Task instructions - Your task is to find every line of the data that holds the string "affinity" and copy it.

___ Records to process

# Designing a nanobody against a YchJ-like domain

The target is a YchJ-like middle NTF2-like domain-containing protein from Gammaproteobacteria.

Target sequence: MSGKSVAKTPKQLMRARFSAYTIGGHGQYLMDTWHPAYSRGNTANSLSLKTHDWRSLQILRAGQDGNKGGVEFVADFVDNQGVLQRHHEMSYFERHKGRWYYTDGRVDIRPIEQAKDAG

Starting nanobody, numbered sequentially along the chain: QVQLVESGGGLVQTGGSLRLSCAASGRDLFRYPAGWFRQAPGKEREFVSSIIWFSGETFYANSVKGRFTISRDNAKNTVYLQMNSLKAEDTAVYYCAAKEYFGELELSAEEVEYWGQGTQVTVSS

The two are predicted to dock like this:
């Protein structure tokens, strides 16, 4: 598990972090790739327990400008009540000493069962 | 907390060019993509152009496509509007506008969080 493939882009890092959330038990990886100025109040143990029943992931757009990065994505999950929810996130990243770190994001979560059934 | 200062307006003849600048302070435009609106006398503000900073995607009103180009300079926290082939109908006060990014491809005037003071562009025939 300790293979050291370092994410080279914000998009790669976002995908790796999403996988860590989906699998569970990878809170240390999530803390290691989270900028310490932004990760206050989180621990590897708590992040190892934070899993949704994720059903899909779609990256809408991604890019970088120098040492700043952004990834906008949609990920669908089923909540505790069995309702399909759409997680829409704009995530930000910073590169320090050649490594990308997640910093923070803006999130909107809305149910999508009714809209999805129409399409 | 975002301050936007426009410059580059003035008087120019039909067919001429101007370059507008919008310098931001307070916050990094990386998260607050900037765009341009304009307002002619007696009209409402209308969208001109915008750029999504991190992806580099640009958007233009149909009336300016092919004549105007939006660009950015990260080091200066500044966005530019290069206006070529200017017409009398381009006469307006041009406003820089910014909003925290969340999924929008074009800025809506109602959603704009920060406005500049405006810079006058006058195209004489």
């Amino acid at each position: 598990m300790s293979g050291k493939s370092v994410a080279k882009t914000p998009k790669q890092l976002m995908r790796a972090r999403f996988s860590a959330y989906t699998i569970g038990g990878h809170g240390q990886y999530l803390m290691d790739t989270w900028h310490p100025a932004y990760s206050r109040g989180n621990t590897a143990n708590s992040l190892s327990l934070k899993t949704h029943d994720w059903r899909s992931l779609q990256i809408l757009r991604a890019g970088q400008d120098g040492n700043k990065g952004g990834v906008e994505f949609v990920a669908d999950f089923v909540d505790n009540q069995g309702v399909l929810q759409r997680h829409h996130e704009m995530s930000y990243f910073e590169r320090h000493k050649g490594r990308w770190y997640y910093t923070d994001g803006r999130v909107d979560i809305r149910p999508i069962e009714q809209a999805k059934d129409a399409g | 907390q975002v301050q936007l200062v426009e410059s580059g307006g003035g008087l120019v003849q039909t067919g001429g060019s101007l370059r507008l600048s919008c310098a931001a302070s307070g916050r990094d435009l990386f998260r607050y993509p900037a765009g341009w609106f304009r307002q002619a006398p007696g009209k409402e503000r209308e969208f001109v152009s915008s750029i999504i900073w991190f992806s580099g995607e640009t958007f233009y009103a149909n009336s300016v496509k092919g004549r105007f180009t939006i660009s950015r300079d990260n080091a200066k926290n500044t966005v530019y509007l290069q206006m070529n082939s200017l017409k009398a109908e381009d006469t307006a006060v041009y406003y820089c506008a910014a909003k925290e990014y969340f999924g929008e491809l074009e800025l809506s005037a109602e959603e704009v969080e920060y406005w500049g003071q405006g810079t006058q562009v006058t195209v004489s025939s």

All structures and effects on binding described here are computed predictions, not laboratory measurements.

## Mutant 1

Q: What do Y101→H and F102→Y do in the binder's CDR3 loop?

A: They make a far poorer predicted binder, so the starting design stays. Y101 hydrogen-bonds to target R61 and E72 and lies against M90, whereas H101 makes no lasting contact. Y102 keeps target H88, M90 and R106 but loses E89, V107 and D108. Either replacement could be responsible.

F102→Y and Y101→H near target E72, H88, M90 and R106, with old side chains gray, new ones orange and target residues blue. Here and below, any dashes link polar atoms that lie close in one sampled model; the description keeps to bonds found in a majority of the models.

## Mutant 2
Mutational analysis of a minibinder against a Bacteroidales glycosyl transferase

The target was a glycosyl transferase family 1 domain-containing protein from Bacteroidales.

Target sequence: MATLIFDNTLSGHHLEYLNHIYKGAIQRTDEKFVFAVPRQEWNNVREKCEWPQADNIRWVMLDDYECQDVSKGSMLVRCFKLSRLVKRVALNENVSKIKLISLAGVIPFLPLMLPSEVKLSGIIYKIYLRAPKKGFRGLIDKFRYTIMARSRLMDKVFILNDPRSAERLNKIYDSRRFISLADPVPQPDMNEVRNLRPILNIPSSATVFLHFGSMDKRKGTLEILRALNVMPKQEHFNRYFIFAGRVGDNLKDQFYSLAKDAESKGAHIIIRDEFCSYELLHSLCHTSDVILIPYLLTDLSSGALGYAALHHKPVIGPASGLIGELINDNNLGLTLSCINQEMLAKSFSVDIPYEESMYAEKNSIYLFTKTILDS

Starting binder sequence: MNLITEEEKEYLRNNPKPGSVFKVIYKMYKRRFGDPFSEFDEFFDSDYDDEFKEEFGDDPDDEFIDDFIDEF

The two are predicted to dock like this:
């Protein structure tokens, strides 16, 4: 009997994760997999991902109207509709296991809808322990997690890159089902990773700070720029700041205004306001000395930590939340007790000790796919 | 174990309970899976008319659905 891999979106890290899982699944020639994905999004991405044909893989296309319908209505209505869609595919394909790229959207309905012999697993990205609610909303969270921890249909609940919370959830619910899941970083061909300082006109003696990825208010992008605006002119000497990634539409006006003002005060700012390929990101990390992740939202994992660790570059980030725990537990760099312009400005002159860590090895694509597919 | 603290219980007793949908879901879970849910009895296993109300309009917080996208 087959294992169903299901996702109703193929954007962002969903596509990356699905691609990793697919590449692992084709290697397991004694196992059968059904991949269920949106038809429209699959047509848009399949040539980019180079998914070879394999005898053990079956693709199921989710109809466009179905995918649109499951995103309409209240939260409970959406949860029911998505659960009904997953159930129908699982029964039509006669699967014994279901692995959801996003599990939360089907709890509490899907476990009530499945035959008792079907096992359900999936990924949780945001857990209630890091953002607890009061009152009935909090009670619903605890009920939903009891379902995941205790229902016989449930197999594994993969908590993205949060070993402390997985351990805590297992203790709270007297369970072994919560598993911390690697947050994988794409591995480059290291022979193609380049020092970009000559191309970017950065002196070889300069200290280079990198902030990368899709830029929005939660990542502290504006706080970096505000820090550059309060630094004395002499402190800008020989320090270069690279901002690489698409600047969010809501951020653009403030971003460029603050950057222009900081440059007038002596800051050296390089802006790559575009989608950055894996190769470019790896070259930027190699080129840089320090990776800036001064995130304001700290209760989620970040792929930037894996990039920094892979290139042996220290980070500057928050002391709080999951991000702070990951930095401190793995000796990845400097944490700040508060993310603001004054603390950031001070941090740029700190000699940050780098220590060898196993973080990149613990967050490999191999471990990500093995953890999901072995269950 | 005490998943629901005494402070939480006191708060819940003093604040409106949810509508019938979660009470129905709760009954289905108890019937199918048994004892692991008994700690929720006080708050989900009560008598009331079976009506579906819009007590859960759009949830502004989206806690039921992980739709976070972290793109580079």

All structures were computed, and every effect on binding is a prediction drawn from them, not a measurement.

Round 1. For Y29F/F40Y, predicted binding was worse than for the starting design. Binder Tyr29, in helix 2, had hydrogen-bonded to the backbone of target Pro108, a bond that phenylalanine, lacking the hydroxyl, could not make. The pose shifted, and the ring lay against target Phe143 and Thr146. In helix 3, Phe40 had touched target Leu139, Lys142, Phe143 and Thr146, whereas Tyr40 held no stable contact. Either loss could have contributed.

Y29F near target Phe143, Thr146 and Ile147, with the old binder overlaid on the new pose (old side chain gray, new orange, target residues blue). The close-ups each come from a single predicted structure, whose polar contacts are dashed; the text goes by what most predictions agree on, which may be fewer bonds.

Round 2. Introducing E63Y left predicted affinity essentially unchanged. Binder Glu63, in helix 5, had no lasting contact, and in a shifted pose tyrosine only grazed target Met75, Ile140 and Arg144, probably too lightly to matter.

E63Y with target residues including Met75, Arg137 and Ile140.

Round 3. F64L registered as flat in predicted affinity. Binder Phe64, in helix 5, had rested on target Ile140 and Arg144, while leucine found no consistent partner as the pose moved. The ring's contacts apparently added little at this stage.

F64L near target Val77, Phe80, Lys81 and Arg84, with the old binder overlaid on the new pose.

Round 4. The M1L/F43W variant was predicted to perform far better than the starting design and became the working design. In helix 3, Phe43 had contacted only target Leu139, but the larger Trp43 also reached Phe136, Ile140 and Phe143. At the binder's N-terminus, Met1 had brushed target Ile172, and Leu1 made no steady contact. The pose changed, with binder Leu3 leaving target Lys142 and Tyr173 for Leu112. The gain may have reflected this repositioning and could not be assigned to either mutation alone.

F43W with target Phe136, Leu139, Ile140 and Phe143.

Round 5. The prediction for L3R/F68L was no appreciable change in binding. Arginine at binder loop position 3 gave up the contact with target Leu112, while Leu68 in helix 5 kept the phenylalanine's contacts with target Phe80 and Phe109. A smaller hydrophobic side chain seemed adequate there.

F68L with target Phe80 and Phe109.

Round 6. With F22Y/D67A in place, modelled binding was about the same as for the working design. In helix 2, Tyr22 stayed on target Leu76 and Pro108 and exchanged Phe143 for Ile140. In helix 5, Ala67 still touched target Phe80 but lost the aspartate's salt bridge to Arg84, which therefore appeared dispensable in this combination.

______

Answer to this problem -
Round 2. Introducing E63Y left predicted affinity essentially unchanged. Binder Glu63, in helix 5, had no lasting contact, and in a shifted pose tyrosine only grazed target Met75, Ile140 and Arg144, probably too lightly to matter.
Round 3. F64L registered as flat in predicted affinity. Binder Phe64, in helix 5, had rested on target Ile140 and Arg144, while leucine found no consistent partner as the pose moved. The ring's contacts apparently added little at this stage.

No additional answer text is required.